– Умоляю вас, не кричите мне с такого расстояния, мастер Дадли. Идите сюда и сядьте рядом со мной.

Он охотно подошел, глаза его были обожающими, молящими: «Почему я не могу видеть вас наедине? Почему между нами всегда должны быть эти люди?»

Она хотела ответить: «Потому что я королева, а вы были настолько глупы, что женились на деревенской девчонке. Если бы вы были мудрее, НТО знает, чего бы я не сделала ради вас!»

Не слишком ли он фамильярен? Теперь Роберт слегка насупился. Не слишком ли он уверен в ее милостях? Она не могла отчитать его в присутствии своих дам и кавалеров. Потому что, если бы так поступила, ему пришлось бы удалиться, а это было бы для нее таким же наказанием, как и для него.

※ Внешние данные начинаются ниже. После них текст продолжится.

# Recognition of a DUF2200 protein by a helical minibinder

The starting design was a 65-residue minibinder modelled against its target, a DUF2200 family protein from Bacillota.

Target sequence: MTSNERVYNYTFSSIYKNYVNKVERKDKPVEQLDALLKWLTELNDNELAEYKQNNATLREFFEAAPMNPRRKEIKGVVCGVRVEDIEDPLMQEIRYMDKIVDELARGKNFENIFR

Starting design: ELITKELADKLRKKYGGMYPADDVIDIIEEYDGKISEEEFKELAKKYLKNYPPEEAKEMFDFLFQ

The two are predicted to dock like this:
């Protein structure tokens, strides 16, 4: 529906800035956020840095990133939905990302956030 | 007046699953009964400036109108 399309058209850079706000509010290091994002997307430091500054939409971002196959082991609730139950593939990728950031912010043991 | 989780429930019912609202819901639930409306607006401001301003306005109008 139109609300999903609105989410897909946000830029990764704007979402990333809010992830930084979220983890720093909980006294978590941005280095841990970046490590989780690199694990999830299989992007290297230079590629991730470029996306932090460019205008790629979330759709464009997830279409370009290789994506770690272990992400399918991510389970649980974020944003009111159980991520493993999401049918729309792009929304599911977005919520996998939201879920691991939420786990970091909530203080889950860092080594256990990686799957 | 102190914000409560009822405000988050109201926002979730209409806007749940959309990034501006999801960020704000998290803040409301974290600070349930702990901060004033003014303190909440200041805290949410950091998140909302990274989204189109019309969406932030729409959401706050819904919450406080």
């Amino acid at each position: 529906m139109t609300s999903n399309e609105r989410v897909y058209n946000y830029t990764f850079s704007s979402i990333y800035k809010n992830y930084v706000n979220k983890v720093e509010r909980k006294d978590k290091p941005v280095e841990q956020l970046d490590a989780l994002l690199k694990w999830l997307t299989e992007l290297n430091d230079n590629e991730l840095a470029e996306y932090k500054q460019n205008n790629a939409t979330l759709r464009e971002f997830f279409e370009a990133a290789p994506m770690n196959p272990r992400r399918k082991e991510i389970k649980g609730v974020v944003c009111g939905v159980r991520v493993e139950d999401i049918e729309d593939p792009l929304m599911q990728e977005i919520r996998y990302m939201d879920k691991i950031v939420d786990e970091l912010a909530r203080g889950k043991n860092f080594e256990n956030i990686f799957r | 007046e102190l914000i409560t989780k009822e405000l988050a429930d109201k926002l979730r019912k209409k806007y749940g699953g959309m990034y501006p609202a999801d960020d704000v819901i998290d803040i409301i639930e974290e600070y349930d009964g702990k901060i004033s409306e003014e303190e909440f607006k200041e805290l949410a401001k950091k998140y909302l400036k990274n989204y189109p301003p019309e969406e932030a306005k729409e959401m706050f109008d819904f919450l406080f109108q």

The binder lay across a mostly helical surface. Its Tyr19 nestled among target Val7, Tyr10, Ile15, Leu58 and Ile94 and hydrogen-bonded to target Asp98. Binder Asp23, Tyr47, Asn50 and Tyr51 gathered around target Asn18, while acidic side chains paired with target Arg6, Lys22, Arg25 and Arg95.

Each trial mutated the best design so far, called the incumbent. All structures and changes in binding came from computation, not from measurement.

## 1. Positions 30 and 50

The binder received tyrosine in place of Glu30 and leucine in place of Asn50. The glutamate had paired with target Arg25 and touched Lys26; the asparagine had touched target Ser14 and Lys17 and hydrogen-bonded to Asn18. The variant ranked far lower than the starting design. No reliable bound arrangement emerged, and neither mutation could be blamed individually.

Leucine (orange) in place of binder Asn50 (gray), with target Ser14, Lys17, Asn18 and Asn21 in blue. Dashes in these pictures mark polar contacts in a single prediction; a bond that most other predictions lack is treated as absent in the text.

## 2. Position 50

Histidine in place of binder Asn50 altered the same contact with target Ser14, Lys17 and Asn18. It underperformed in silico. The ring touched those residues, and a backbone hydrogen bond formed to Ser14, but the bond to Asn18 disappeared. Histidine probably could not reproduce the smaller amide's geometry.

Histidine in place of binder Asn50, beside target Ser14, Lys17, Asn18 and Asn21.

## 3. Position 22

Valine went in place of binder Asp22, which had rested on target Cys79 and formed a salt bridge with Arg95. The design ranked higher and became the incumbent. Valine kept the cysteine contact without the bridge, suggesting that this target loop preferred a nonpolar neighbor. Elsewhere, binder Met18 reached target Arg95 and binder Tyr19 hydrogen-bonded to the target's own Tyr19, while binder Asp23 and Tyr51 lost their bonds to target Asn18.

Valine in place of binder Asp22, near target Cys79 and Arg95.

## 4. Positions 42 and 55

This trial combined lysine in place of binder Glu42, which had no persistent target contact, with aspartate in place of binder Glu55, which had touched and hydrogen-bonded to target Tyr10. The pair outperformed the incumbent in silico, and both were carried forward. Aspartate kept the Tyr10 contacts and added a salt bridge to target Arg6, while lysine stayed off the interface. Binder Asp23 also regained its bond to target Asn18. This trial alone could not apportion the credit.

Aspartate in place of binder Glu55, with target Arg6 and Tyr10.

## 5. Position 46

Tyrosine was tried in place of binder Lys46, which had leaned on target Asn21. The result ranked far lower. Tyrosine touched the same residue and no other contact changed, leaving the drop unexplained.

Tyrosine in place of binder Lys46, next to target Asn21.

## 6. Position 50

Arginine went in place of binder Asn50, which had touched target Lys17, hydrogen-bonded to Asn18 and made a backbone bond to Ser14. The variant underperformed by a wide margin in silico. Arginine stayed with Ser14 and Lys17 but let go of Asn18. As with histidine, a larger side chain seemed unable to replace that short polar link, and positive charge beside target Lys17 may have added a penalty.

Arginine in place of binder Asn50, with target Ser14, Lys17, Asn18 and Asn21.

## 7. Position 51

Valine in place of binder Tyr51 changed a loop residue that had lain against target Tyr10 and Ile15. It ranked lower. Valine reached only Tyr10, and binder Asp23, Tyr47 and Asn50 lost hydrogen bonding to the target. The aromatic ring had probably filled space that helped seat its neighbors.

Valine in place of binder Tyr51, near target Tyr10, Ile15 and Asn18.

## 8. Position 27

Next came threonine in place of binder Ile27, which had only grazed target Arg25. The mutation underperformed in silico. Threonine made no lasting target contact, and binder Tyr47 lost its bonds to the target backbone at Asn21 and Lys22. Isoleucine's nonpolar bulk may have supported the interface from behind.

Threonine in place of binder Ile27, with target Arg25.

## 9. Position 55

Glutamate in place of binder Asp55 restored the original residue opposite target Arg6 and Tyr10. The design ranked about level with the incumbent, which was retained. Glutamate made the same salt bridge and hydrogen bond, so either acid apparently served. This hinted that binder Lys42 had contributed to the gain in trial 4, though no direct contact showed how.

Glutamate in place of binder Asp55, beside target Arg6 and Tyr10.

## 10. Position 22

Ей показалось, что все вокруг нее хитро улыбаются. Неужели заметили, что она оказывает ему предпочтение? Ее царствование только началось, и ей нельзя было делать ложных шагов.

Позже Кэт сказала:

– Ваше величество, они начинают догадываться. Пошли шепотки.

– О чем ты говоришь, женщина?

– О нашем смуглом и красивом джентльмене, мадам. Очень заметно, что вы часто не сводите с него глаз, и вам не нравится, когда он смеется с другими дамами.

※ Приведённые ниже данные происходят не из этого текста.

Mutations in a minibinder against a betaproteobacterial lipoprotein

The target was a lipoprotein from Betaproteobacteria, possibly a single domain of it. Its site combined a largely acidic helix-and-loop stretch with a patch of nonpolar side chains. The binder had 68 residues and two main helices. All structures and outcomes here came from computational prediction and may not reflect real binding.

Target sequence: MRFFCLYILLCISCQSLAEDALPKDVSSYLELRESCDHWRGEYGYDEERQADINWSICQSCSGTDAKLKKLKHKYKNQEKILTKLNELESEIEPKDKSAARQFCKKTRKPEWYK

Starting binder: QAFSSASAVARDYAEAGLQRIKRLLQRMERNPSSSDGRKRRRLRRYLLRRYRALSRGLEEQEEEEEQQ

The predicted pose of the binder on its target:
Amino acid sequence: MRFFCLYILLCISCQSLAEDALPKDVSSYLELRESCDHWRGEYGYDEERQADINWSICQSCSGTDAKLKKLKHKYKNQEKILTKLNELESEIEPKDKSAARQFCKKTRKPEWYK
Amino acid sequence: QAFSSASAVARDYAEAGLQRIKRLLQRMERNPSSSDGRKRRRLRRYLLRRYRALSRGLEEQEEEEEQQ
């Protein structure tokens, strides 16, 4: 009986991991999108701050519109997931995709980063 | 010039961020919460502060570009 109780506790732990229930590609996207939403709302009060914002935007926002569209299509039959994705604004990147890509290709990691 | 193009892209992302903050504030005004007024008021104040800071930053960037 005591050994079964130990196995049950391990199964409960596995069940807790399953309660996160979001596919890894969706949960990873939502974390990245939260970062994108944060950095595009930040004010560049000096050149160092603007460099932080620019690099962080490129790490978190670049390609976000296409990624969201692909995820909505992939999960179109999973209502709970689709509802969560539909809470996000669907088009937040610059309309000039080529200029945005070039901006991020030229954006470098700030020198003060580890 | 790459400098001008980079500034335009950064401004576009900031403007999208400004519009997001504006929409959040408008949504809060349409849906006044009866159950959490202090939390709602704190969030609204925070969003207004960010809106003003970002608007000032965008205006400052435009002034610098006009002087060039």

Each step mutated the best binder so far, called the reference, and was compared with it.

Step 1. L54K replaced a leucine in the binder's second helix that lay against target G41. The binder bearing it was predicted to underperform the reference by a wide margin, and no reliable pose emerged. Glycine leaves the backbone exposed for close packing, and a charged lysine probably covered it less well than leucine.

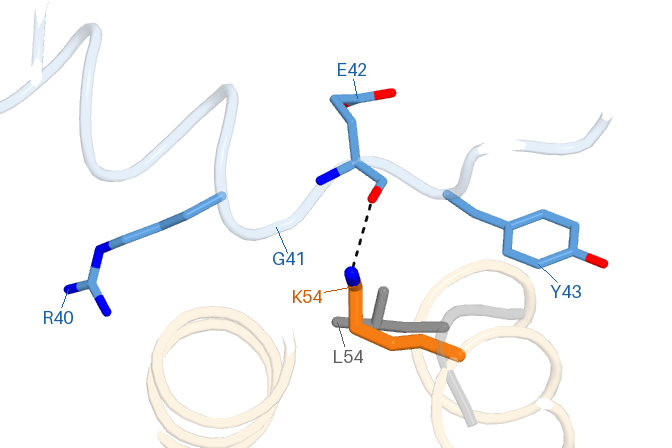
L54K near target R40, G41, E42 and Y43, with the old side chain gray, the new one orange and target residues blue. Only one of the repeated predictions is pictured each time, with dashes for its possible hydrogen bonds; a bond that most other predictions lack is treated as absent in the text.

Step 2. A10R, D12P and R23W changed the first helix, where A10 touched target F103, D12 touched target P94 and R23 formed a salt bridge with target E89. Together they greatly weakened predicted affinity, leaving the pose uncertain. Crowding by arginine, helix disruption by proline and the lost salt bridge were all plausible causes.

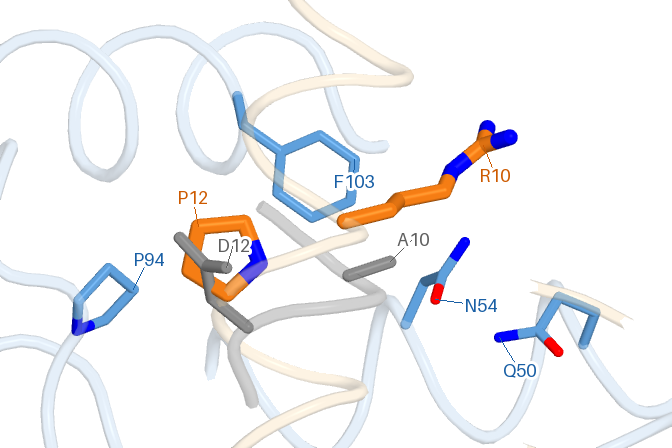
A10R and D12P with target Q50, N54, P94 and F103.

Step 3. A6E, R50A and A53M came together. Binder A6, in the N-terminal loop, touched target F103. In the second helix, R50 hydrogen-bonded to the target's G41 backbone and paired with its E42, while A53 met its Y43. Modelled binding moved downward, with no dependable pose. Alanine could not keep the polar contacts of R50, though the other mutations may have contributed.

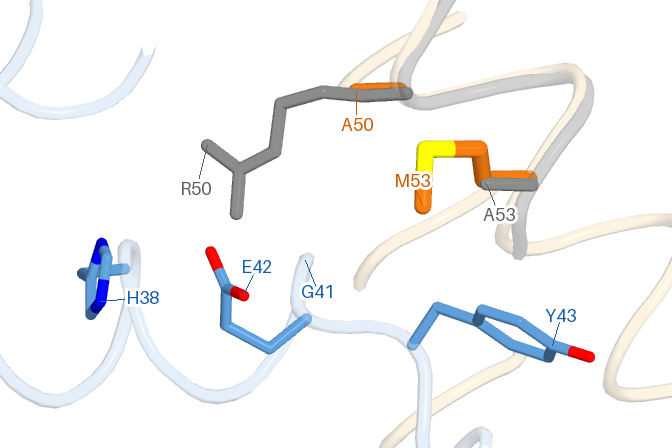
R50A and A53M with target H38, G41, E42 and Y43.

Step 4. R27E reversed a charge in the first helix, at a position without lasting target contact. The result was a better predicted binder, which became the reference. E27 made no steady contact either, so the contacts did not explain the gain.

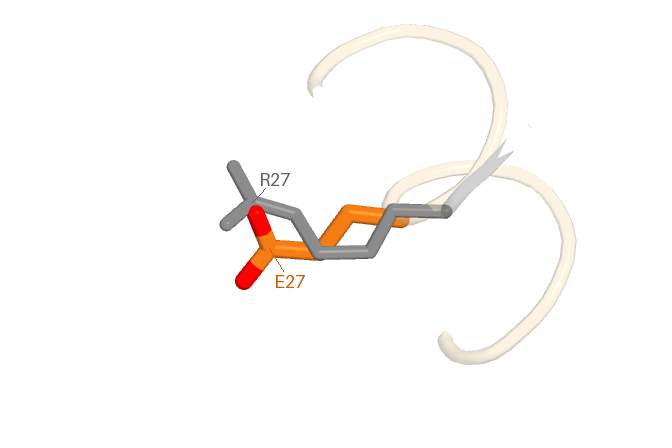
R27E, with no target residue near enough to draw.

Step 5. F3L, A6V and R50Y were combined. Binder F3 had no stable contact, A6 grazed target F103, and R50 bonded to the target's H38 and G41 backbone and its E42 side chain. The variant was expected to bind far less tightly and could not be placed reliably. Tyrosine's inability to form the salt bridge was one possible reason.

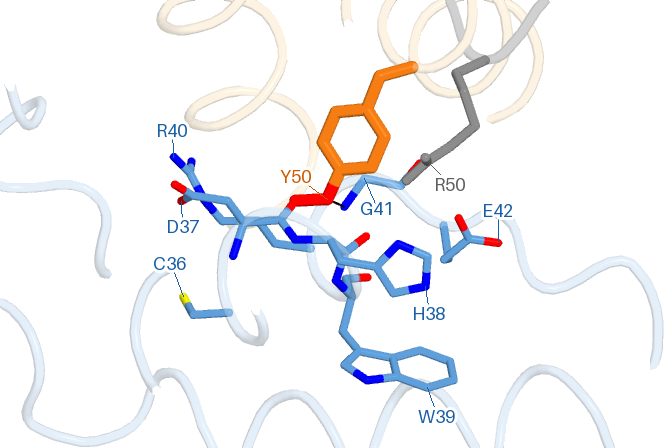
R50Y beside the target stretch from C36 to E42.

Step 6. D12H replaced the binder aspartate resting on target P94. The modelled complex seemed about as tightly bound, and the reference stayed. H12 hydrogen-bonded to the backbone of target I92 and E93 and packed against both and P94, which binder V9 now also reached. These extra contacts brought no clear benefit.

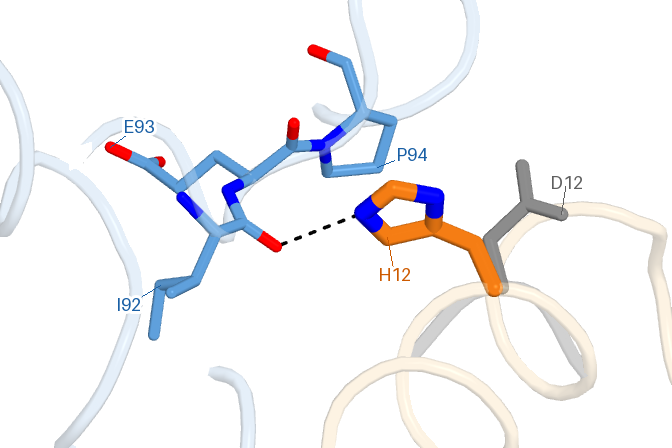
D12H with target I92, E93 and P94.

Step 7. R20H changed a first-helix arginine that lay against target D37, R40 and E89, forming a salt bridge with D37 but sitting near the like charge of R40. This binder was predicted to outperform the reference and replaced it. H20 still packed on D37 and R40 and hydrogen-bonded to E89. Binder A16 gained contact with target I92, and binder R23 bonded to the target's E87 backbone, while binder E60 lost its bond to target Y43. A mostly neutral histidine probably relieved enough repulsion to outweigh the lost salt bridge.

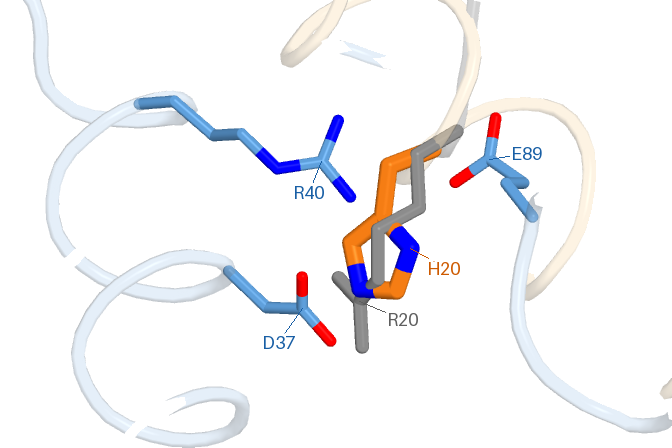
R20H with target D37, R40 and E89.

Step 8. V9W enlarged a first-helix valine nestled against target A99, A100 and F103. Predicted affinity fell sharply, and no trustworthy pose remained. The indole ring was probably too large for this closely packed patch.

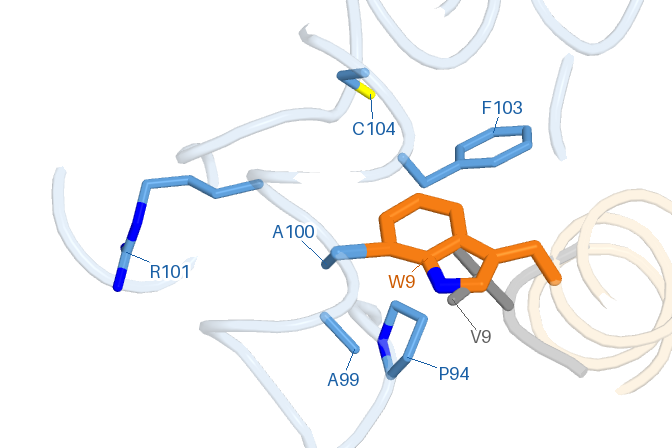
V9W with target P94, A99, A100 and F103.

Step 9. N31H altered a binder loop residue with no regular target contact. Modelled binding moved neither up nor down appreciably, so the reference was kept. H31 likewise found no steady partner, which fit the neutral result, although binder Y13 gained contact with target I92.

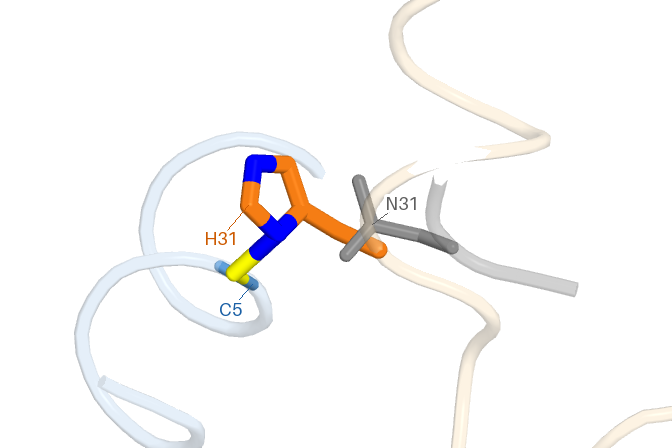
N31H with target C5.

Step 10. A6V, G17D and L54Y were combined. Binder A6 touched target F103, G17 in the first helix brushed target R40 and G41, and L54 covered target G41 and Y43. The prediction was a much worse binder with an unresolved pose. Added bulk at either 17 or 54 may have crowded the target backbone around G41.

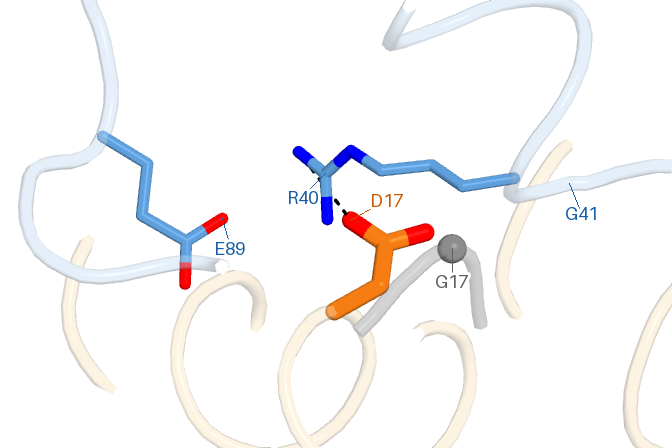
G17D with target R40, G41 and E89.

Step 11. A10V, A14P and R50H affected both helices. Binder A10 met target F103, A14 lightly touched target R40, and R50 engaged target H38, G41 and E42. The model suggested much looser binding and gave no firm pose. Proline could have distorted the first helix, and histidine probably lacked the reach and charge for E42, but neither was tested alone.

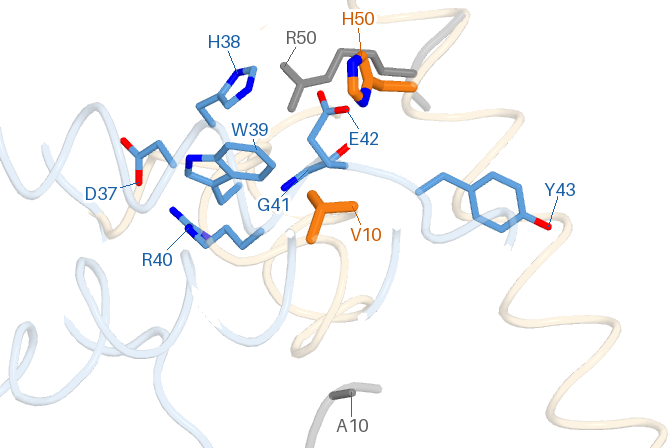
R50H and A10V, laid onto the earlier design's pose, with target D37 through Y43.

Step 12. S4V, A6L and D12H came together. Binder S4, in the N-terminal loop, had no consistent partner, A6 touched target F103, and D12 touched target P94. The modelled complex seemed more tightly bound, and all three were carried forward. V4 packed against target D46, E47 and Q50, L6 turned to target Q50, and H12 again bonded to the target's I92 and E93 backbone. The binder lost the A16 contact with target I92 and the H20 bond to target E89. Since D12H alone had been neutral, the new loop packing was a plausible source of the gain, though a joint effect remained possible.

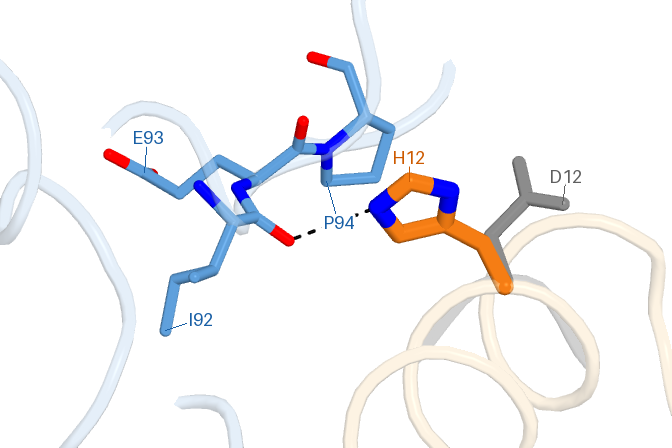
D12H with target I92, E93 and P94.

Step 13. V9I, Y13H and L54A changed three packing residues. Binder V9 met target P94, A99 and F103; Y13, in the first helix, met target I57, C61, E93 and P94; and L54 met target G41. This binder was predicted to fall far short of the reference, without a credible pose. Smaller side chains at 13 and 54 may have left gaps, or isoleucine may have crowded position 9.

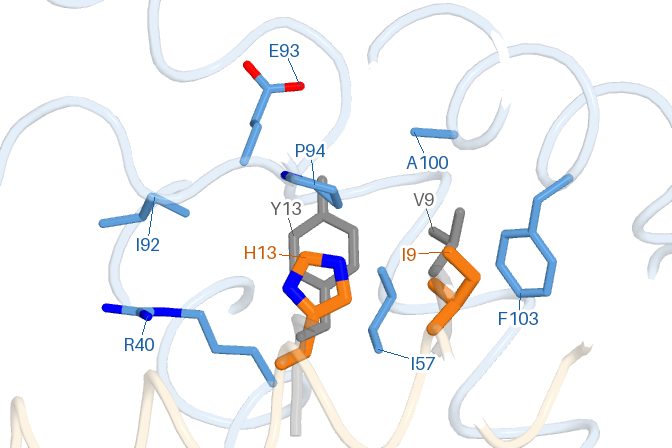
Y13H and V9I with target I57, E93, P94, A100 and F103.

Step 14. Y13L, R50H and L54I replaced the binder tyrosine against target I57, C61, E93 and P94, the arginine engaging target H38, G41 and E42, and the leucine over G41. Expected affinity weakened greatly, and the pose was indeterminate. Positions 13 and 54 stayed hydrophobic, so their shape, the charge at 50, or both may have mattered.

– Я не стану терпеть подобной наглости. Кто эти сплетники?

– Весь двор, ваше величество. И знаете, это правда. Вы выдаете свои чувства. Вы не проявили бы их более явно, даже если бы кинулись обнимать и целовать его на глазах у всех.

Елизавета к этой минуте настолько забыла о своем королевском достоинстве, что двинула Кэт по уху. Но Кэт знала, что ее предупреждение услышано.

Королева встревожилась.

На следующем заседании она сказала:

– Я желаю получить совет от доктора Ди по поводу моей коронации. Милорд Дадли, вы отправитесь к нему и уточните у него, какой день наиболее подходящий для этого события.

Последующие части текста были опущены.